直到達米安和索恩十六歲的某天,復活節剛過,阿爾弗雷德不知從哪兒搬來了幾箱煙花,他們在後花園放完了煙花,那天晚上布魯斯也在,他隔着窗戶便能看到三個孩子笑得開心的模樣。

    第二天,索恩揹着行李留了一張寫着‘旅行’紙條便離開了莊園,達米安對此並沒有任何表示,布魯斯第一反應便認爲是達米安和索恩吵架了,索恩出去散心。
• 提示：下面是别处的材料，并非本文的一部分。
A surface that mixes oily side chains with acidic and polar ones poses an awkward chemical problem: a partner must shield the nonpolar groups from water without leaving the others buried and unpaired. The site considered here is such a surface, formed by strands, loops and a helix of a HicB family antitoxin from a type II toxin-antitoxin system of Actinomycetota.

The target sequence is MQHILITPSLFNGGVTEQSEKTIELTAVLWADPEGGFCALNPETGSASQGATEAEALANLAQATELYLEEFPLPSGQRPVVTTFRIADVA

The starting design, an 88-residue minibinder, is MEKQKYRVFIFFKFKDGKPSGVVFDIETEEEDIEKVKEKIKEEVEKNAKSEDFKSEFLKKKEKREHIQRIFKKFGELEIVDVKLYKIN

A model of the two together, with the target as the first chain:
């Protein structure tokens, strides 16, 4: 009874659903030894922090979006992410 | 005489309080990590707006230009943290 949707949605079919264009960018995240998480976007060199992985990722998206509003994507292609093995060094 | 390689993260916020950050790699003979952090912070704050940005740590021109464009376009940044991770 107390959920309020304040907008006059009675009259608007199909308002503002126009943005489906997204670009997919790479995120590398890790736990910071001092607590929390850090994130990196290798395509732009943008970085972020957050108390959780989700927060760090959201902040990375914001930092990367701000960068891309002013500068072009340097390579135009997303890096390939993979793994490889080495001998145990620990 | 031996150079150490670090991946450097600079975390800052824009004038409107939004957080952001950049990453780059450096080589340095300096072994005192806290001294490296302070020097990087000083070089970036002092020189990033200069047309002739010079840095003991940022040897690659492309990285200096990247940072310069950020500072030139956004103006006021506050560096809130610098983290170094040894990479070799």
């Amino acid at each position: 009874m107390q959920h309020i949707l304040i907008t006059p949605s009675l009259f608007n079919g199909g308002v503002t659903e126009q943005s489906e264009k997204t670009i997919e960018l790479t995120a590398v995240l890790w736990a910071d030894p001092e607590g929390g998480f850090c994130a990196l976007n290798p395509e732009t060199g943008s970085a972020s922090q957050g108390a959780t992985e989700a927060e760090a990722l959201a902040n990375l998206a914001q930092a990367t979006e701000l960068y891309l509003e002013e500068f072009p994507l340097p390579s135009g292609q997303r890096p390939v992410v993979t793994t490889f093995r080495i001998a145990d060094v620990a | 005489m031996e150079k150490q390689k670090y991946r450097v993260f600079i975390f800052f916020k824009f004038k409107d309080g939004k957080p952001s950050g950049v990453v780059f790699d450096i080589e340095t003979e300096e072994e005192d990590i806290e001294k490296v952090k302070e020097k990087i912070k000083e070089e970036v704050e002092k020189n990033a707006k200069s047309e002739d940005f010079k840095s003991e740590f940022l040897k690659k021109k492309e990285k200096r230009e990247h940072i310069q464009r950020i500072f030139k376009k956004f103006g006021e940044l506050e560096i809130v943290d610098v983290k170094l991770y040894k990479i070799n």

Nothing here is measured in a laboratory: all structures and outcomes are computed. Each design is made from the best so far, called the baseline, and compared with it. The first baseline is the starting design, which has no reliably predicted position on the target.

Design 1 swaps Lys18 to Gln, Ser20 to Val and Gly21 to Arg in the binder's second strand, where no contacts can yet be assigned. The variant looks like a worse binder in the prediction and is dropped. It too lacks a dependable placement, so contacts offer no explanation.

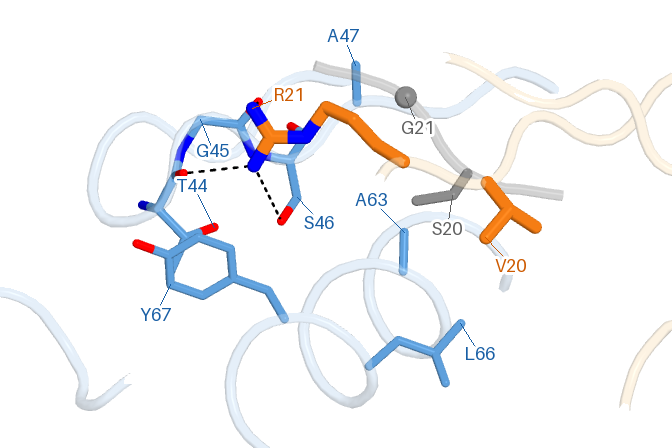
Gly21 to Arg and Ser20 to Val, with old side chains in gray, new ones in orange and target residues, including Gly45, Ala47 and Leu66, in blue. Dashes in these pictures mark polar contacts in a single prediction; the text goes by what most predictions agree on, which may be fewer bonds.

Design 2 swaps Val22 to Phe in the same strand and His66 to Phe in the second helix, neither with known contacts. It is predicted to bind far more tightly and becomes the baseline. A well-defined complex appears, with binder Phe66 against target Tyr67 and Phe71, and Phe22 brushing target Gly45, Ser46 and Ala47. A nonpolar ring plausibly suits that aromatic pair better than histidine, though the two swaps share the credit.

    布魯斯非常清楚自家兩個小孩的那檔子事,布魯斯不支持也不反對,戀愛本就是自由的,布魯斯認爲自己尚且算是開明的父母。

    布魯斯明白達米安這熊孩子的性格,他們兩談戀愛,索恩一直都是忍讓和包容的那一方,任何東西都是有底線的,達米安肯定是觸碰到了索恩的底線,這才導致索恩離開散心。

    直到索恩半個月都沒有和家裏聯繫,布魯斯也沒有在哥譚查到任何索恩相關的信息,布魯斯這才詢問達米安,從達米安不太樂意的話語中得到了,他們已經分手的信息。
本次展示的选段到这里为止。